Non sarà un campione De Maio ma in campo con la maglia del Genoa è sempre stato maledettamente utile. Gasperini è stato il suo maestro. Nei primi mesi dell’avventura rossoblù lo ha plasmato, gli ha fatto conoscere la serie A dopo tante stagioni passate in cadetteria. Poi gli ha dato qualche occasione rimanendone soddisfatto a tal punto da regalargli la maglia da titolare negli ultimi due campionati.
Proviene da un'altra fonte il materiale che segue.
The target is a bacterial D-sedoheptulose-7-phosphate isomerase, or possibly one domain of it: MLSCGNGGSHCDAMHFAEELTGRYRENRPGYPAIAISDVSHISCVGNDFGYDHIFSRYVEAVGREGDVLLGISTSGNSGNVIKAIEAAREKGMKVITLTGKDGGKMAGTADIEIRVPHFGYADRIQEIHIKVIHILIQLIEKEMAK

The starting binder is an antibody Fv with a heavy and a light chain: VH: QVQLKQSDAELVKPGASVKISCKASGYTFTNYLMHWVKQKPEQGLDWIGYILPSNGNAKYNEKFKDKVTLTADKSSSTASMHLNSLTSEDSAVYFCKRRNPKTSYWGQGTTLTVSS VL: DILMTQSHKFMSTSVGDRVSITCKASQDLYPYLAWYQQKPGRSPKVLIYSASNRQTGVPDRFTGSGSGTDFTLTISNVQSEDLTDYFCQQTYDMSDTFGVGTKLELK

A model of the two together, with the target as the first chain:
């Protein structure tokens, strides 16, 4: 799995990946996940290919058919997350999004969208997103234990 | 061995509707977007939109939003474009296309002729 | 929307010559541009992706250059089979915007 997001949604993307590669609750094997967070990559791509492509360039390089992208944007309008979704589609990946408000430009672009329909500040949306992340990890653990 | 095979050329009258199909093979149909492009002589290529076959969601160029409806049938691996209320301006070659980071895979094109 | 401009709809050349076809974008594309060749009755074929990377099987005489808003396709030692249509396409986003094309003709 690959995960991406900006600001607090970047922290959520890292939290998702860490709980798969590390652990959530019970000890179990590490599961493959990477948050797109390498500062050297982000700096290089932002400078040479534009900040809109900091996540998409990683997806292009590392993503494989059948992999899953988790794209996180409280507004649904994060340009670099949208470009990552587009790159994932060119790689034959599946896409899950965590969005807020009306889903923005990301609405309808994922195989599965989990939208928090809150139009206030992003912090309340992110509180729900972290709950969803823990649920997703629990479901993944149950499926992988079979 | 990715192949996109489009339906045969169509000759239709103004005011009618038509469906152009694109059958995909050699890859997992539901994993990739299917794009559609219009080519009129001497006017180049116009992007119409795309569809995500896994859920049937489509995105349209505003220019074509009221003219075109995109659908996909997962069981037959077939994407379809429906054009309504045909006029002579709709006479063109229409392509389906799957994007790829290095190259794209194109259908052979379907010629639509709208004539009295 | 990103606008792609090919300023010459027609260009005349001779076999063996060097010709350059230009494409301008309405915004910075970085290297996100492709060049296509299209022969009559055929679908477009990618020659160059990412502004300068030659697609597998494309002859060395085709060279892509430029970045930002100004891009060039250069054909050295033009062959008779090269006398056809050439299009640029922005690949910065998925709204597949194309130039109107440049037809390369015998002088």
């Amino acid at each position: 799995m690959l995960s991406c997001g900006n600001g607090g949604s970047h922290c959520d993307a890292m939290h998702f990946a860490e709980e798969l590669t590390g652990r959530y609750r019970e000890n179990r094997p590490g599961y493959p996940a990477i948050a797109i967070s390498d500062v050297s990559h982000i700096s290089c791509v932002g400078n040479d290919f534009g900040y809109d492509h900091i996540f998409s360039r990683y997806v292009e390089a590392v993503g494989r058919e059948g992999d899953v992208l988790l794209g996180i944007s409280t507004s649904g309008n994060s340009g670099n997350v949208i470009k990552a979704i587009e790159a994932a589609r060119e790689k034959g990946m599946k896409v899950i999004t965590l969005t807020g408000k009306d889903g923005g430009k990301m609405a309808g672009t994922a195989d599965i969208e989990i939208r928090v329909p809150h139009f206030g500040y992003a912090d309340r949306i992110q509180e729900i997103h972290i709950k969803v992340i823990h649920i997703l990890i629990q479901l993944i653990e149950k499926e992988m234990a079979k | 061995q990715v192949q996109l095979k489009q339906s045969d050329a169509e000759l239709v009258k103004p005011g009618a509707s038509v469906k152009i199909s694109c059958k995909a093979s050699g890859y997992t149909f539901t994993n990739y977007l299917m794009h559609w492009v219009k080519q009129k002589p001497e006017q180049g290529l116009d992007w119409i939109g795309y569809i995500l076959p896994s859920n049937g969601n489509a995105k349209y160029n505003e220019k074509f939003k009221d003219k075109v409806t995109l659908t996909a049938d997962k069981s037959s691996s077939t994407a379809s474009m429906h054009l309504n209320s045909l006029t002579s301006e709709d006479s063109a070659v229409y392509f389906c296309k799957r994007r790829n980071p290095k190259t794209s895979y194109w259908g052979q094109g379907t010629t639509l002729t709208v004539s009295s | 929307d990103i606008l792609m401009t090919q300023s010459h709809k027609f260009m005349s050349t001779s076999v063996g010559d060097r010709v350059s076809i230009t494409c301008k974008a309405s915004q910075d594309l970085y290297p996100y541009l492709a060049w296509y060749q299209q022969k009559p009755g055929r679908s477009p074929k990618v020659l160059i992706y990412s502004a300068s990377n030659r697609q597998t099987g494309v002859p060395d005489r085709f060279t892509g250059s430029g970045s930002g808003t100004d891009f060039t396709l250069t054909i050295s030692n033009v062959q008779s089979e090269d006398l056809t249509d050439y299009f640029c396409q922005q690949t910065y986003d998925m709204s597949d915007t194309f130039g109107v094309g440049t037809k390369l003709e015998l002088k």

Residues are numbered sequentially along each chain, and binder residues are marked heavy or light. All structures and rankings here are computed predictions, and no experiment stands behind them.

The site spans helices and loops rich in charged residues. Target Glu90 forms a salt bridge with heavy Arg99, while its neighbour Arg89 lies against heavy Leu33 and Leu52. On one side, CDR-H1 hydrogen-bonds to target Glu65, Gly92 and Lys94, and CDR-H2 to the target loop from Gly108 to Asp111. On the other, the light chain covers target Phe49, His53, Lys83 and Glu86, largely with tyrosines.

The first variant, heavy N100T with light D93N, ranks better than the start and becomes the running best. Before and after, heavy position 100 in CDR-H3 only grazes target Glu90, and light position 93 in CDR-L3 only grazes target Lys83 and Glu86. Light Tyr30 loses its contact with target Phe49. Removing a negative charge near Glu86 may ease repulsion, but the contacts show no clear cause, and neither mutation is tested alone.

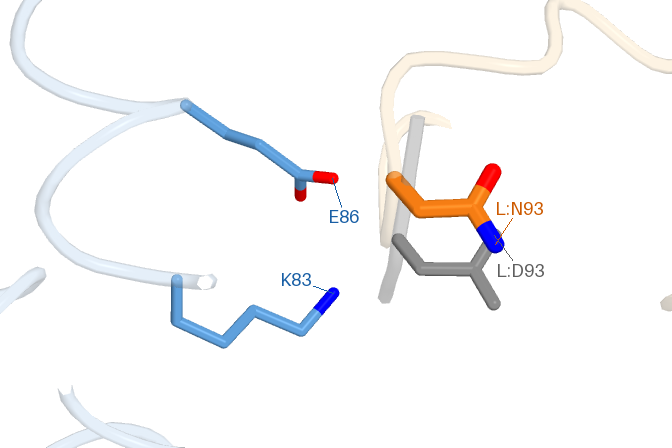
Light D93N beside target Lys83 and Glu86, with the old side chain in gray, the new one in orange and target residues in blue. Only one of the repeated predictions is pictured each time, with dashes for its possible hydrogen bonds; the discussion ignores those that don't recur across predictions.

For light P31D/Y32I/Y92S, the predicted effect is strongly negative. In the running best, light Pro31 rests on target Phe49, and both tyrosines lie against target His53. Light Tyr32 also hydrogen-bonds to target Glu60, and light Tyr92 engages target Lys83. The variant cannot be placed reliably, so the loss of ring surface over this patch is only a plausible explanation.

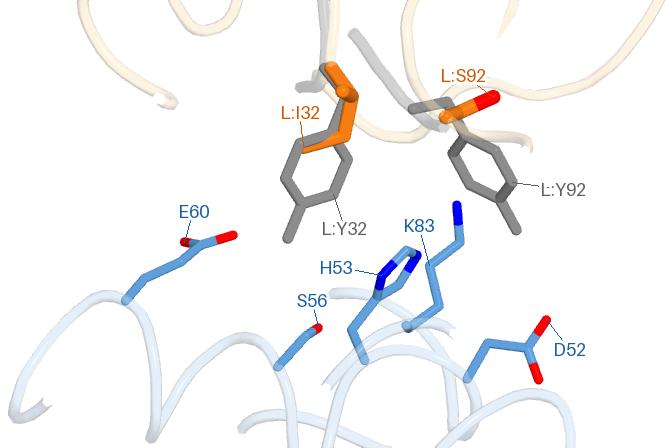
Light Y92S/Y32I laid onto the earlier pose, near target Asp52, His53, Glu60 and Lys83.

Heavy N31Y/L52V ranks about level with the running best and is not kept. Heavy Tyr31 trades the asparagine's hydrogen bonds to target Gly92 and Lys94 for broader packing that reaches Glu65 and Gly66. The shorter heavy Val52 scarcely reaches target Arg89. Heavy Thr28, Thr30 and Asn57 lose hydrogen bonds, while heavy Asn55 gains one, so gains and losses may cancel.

Ha giocato sia a destra che a sinistra nel terzetto a tre. Ha combattuto su ogni pallone, segnando anche qualche gol importante. Mancherà un tipo tosto come De Maio a Juric. Andrà sicuramente sostituito e l’ipotesi Barba è forse quella che piace di più. Oscurato nel primo anno ad Empoli da Rugani, il centrale classe 1993 ha scelto lo Stoccarda a gennaio ma dalla Germania è tornato in Toscana con solo due presenze in bacheche. Cerca una grande occasione e il Genoa lo può essere. L’alternative principe è Ferrari. Nel Crotone è stato sempre utilizzato, piace a Juric ma Vrenna non farà sconti. Possibile che non si scenda sotto i 5 milioni di euro. Se arrivassero tutti e due sarebbe meglio. Perché il pugile De Maio non  sarà di certo un campione ma la sua assenza si farà sentire.